======== Source material ========
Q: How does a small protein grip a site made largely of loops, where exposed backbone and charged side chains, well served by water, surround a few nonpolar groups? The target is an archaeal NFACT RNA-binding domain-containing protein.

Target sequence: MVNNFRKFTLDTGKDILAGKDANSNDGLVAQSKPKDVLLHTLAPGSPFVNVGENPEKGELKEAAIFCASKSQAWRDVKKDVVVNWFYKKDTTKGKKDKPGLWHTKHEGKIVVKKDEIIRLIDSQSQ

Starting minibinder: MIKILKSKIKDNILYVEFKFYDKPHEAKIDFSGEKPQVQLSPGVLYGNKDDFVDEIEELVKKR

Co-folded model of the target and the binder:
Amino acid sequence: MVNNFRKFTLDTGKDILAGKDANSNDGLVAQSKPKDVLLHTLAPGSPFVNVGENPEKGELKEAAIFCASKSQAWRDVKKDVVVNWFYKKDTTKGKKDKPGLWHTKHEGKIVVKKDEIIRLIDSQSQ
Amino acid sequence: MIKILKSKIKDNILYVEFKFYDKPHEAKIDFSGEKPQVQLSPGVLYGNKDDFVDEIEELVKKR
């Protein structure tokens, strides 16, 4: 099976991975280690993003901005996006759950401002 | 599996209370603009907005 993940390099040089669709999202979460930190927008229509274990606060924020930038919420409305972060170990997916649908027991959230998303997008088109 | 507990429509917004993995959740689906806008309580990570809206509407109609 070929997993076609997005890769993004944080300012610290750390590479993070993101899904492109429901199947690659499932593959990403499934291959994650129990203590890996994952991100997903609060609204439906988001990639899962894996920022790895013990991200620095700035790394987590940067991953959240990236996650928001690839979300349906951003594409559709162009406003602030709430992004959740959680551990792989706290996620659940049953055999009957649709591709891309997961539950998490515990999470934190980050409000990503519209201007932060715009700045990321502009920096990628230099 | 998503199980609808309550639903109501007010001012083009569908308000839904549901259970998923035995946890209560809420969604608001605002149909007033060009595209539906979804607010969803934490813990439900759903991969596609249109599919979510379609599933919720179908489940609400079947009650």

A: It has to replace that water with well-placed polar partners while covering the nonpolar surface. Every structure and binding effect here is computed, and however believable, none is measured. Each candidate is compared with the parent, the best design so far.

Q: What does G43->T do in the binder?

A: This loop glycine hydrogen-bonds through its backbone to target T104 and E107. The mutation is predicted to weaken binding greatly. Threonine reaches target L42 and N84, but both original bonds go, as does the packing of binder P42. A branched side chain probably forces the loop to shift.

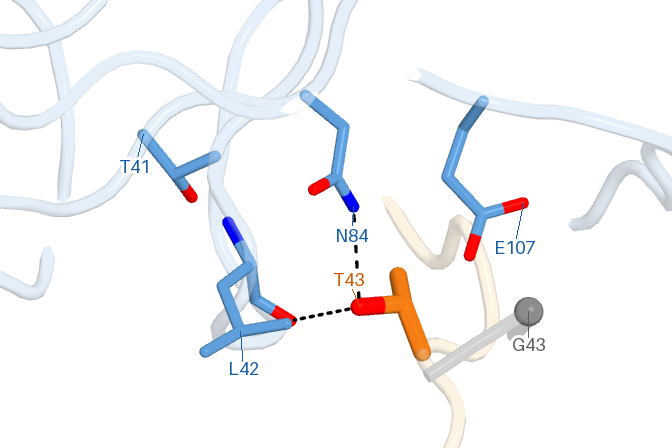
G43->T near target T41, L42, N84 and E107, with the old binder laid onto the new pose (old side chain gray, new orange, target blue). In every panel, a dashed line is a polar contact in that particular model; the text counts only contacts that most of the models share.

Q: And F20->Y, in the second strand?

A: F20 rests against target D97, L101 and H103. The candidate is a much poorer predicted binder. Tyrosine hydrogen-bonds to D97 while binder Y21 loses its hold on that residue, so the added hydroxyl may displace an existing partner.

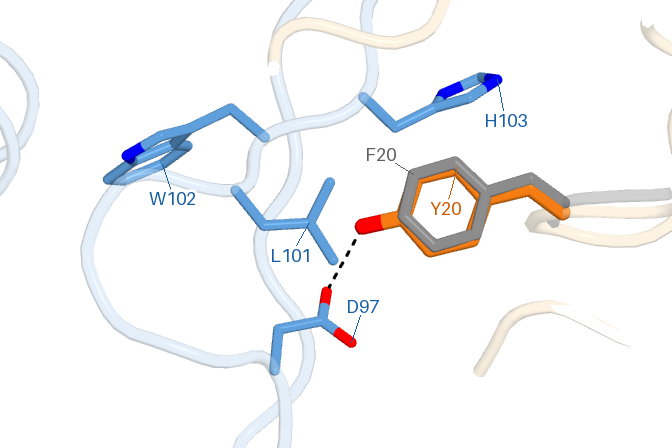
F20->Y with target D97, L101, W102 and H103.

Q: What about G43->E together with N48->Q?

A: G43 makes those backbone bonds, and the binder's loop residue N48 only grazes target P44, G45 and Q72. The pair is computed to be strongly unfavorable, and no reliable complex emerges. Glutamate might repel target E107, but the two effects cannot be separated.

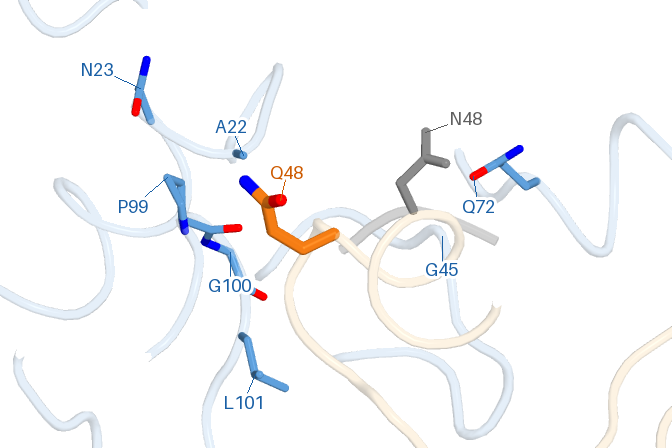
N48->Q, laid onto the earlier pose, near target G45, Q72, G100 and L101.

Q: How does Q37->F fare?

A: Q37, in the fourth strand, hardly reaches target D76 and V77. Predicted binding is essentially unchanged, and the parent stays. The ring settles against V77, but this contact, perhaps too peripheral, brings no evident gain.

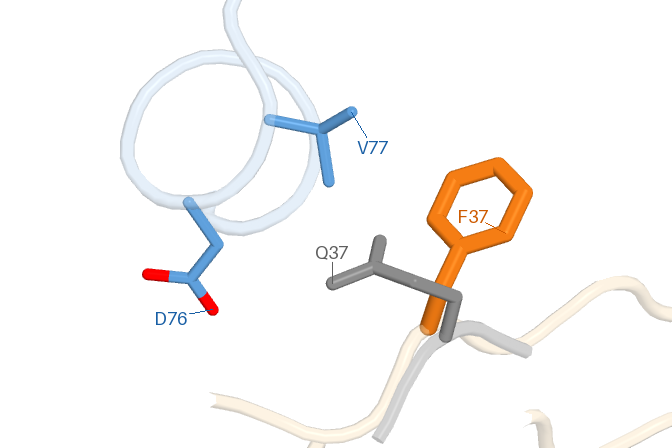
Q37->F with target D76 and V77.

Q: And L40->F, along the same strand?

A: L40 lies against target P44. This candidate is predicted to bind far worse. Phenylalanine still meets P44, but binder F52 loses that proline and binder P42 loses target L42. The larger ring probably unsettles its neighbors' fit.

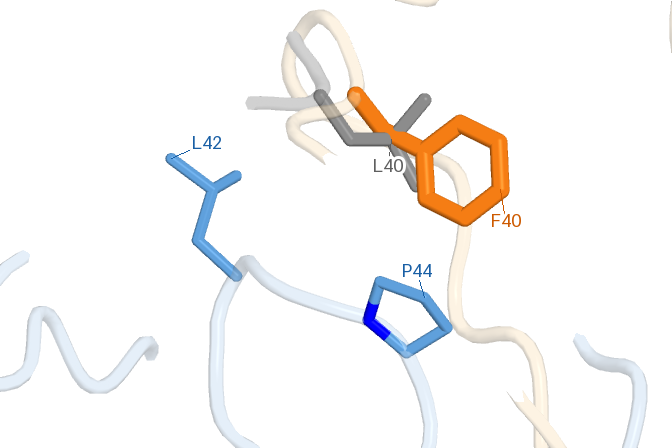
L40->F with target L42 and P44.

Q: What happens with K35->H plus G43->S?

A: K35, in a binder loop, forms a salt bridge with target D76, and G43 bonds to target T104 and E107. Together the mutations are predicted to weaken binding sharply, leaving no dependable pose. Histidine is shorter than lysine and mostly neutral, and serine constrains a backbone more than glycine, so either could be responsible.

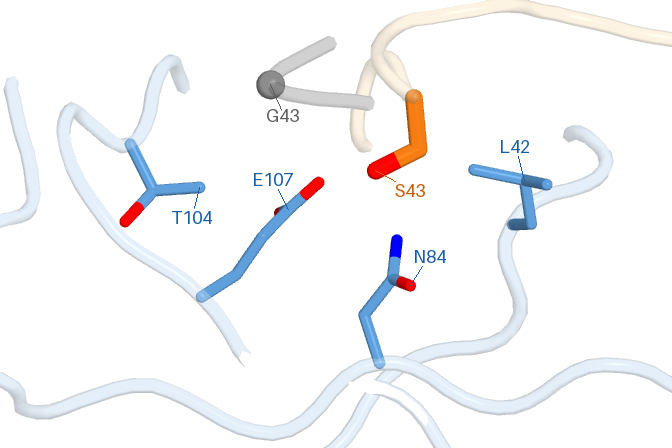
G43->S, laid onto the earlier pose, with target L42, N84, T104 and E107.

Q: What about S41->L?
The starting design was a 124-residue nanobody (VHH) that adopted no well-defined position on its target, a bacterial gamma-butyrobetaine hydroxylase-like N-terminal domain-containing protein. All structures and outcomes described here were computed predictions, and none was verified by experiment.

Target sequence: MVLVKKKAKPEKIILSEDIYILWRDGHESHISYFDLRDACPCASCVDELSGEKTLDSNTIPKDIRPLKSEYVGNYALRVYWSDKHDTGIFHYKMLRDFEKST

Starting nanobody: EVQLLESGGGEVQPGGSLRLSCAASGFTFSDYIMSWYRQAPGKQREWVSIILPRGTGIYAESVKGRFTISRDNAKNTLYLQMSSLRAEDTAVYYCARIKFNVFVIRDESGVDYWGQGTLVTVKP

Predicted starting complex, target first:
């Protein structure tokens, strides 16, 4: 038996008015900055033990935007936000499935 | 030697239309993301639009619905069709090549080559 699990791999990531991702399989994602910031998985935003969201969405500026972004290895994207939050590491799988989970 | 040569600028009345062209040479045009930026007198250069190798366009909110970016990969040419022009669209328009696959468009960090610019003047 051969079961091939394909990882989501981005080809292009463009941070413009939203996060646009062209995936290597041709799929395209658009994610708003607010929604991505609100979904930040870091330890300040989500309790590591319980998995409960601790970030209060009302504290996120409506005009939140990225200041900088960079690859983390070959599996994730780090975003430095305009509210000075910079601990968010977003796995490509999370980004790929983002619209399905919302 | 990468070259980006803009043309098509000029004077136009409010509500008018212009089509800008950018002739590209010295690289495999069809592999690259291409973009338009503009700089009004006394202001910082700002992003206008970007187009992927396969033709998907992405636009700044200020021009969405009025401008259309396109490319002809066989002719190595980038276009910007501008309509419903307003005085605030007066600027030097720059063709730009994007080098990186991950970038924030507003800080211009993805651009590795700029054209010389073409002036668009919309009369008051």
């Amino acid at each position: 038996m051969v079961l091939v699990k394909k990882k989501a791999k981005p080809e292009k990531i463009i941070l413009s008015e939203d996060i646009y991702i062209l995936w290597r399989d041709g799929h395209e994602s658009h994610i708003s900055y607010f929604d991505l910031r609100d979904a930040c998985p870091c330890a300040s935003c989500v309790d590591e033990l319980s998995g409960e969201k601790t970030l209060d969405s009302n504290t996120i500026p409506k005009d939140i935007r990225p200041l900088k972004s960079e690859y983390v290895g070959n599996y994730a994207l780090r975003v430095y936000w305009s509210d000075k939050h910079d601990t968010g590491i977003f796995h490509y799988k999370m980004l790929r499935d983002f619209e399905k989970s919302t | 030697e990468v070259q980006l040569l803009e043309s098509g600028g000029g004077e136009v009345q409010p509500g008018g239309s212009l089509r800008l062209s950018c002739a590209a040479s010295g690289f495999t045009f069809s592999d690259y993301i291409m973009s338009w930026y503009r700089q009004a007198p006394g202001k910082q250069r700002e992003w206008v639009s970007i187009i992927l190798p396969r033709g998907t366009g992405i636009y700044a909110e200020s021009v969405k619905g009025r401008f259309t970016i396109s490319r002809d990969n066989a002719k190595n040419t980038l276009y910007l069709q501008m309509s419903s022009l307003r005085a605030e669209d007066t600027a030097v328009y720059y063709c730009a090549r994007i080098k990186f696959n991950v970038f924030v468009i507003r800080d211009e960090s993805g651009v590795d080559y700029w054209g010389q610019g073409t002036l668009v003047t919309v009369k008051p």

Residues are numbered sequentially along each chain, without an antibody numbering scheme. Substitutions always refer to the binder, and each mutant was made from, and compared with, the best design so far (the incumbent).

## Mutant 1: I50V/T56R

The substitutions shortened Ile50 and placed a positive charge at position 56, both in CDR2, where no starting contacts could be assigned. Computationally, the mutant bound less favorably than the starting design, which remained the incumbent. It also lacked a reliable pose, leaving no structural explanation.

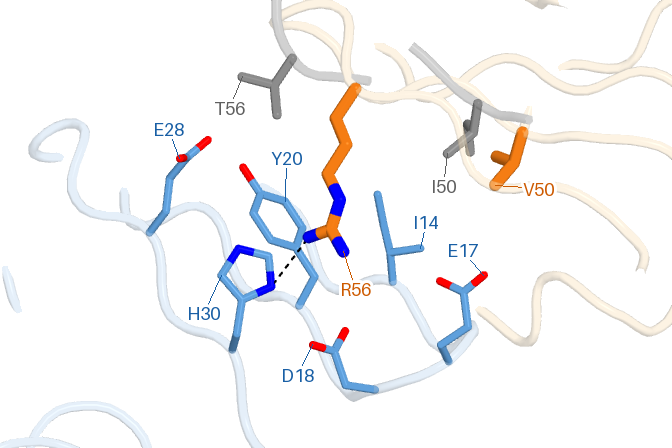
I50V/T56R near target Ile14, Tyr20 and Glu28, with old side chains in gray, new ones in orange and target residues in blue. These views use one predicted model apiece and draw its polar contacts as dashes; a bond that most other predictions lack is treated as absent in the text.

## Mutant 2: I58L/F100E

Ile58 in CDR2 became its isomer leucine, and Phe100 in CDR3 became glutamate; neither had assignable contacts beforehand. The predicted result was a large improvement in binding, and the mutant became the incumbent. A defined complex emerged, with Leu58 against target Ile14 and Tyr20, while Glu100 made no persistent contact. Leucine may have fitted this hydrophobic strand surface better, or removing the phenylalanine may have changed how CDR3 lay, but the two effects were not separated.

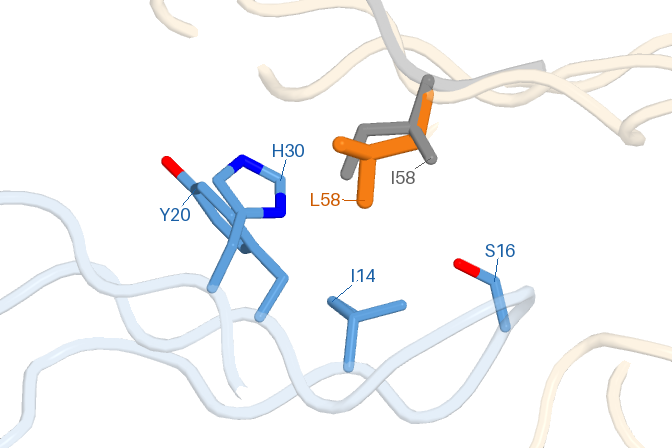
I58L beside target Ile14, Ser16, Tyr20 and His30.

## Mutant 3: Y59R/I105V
========
*What is needed:*
The lines in the entries above that carry the word "candidate" must be copied.

*Your solution:*
A: It has to replace that water with well-placed polar partners while covering the nonpolar surface. Every structure and binding effect here is computed, and however believable, none is measured. Each candidate is compared with the parent, the best design so far.
A: F20 rests against target D97, L101 and H103. The candidate is a much poorer predicted binder. Tyrosine hydrogen-bonds to D97 while binder Y21 loses its hold on that residue, so the added hydroxyl may displace an existing partner.
A: L40 lies against target P44. This candidate is predicted to bind far worse. Phenylalanine still meets P44, but binder F52 loses that proline and binder P42 loses target L42. The larger ring probably unsettles its neighbors' fit.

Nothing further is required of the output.